O, widzisz nawet ich nie znałam i nigdzie w mojej okolicy nie widziałam Z Doorenbosami nawet ciężko. Czytam że one nisko się rozgałęziaja a mi zależy żeby wysoko była korona a pienie goły.
Ja swoje w narożniku posadziłam co 2,6m. Doorenbosy mogą mieć korony do 7m średnicy więc i tak będą się ze sobą łączyć. Z drugiej strony brzozy w naturze rosną często w grupach i natura przecież nie sadzi ich z centymetrem. Ja miałabym tylko obawy, że gęsto posadzone będą się wyciągać do światła a i korzenie w takim nagromadzeniu uniemożliwią życie roślinom rosnącym pod brzozami...
Powiem Ci, ze w sezonie na tej rabacie jest mega kolorowo, bo kwitną naparstnice, lilie, piwonie, liliowce, lawendy, dalej róże etc.

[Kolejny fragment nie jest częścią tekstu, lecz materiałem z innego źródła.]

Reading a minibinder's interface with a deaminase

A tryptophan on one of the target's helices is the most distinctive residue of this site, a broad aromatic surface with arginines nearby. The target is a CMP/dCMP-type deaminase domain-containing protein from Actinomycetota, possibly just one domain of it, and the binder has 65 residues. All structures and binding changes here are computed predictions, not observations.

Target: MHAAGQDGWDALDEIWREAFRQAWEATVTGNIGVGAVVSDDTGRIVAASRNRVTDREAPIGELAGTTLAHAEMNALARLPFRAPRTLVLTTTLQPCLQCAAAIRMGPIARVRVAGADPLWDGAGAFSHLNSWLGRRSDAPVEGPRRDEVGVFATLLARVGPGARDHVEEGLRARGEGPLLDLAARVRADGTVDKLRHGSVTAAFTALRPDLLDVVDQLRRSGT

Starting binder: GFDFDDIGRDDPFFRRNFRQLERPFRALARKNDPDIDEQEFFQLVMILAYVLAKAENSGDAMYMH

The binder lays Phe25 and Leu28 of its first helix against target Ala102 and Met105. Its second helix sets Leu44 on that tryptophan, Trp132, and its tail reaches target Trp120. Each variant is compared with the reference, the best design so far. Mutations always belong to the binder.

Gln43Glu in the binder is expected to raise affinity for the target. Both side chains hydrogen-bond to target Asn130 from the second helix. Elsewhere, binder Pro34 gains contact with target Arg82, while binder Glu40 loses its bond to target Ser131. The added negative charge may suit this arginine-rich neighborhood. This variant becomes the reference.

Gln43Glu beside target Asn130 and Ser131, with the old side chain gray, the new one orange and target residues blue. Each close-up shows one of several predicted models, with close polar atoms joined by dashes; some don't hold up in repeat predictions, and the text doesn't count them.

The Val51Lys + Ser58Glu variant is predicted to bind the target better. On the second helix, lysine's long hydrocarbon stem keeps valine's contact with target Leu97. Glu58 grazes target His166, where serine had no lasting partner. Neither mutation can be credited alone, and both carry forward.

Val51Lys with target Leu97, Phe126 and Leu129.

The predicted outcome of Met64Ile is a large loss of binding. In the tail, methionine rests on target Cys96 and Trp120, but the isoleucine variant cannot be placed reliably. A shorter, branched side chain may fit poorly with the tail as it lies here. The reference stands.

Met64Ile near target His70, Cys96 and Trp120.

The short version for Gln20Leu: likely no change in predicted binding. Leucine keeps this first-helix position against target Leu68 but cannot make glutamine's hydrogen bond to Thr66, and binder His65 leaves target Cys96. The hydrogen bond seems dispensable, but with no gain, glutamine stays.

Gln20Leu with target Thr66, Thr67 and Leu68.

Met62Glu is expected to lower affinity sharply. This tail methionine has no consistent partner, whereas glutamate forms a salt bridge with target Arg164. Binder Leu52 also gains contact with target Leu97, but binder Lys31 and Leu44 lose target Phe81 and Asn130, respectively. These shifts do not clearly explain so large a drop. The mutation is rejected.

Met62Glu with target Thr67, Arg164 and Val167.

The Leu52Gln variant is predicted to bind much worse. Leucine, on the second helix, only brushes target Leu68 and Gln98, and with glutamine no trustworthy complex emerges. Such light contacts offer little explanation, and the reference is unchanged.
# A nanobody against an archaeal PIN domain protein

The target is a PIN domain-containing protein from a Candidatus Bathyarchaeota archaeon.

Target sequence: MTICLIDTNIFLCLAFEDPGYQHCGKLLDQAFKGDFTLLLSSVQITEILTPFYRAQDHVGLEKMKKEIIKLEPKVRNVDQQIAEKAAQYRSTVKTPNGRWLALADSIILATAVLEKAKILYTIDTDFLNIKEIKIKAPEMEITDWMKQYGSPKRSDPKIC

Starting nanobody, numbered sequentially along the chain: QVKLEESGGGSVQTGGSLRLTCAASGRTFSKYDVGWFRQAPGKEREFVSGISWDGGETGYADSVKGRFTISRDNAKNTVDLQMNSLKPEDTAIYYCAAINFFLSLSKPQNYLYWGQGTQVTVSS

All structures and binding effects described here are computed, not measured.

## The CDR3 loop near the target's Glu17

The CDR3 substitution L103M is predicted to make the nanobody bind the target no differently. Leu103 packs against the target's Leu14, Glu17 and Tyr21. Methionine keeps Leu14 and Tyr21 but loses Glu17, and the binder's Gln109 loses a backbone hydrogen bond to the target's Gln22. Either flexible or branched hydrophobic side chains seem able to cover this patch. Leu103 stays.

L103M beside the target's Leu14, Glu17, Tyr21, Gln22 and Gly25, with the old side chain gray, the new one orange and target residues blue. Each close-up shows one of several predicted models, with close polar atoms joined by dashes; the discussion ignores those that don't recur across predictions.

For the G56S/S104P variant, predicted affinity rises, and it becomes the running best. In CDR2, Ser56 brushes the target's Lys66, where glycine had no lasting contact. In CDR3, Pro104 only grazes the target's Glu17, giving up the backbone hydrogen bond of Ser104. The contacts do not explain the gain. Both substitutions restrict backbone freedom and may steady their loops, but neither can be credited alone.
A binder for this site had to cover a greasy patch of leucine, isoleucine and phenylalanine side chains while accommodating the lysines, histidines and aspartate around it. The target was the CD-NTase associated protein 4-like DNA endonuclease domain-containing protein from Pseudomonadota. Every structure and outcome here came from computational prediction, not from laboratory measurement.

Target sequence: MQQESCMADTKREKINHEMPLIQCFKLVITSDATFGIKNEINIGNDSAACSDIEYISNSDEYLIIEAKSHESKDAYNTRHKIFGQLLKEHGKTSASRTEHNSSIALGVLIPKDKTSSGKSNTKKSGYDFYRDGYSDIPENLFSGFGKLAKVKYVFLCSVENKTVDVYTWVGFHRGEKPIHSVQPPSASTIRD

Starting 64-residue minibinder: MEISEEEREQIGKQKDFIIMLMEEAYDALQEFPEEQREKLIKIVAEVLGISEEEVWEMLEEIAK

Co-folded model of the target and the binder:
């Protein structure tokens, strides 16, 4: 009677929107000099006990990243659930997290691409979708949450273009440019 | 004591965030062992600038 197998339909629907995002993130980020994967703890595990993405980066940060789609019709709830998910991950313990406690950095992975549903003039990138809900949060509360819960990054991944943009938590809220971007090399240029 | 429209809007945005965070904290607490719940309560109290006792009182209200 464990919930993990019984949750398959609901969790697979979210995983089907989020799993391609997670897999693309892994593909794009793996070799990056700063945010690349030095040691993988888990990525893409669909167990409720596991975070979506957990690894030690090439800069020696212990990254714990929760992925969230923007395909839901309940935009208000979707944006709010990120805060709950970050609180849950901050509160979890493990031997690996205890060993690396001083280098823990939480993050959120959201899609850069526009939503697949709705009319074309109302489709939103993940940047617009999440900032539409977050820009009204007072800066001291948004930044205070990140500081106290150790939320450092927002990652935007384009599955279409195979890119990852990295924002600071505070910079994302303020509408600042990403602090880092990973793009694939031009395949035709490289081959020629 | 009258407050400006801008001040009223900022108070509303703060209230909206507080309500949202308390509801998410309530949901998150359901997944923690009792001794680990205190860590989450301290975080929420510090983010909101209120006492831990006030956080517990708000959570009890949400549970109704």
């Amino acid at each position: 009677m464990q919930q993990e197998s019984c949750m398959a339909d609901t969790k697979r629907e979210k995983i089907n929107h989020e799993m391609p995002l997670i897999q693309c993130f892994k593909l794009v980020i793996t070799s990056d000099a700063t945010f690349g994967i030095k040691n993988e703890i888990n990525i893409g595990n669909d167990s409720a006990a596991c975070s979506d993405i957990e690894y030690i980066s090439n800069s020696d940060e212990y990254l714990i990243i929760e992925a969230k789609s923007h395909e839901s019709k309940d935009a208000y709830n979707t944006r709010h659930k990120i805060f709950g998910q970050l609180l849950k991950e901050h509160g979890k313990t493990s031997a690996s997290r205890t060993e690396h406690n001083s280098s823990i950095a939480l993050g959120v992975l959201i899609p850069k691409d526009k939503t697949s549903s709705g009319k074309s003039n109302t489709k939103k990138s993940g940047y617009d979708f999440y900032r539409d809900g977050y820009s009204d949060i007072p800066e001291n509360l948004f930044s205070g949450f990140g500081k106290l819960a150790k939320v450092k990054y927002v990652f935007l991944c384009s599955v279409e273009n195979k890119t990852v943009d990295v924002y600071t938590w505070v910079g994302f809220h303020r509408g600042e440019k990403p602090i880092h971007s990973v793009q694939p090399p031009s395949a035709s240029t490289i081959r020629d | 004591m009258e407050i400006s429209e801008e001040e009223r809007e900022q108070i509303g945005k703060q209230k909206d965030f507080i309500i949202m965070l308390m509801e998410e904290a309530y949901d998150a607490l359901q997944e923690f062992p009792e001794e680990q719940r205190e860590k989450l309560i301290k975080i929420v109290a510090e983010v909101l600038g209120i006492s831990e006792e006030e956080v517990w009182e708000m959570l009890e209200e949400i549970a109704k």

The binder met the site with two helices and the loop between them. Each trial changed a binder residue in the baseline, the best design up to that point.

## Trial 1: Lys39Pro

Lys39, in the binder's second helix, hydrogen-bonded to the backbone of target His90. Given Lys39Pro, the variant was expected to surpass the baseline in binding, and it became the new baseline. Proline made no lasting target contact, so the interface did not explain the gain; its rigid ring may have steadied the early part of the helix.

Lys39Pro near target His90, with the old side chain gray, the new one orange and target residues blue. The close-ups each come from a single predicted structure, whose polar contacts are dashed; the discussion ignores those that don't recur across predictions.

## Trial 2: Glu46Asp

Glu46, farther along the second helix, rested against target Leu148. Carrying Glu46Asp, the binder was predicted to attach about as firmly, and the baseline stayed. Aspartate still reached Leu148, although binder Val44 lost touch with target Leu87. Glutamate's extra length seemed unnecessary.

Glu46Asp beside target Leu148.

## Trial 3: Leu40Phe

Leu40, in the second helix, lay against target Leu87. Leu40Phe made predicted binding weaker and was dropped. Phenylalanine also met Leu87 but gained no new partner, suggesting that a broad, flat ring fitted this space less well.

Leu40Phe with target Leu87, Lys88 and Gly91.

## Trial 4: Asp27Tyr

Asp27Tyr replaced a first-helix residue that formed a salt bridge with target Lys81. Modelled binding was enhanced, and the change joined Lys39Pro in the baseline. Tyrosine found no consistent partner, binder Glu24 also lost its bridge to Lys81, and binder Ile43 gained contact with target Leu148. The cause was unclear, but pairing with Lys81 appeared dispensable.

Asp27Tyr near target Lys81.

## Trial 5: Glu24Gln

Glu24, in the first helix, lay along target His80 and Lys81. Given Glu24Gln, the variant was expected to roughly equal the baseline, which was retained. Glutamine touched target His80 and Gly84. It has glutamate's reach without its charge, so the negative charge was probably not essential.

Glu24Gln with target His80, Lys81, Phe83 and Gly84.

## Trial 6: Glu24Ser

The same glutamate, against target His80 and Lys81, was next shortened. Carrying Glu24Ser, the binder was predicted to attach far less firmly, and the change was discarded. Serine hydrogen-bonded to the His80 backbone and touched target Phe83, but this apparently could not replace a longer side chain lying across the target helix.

Ale może rzeczywiście to dobry pomysł.... Hmmm jakiś bordowy buk kolumnowy? A nie będzie za duży misz masz? Że sporo sosen (jest ich tam 7 szt., tylko niektóre małe jeszcze.), 5 szt Doorenbosów i jeszcze byłyby bordowe drzewa?
Jak myślisz?
Właśnie chyba jednak trzy drzewka posadzę nie cztery, za gęsto by było. Teraz tak myślę czy nie iść w bordo, ale nie jestem do tego koloru w tym miejscu przekonana.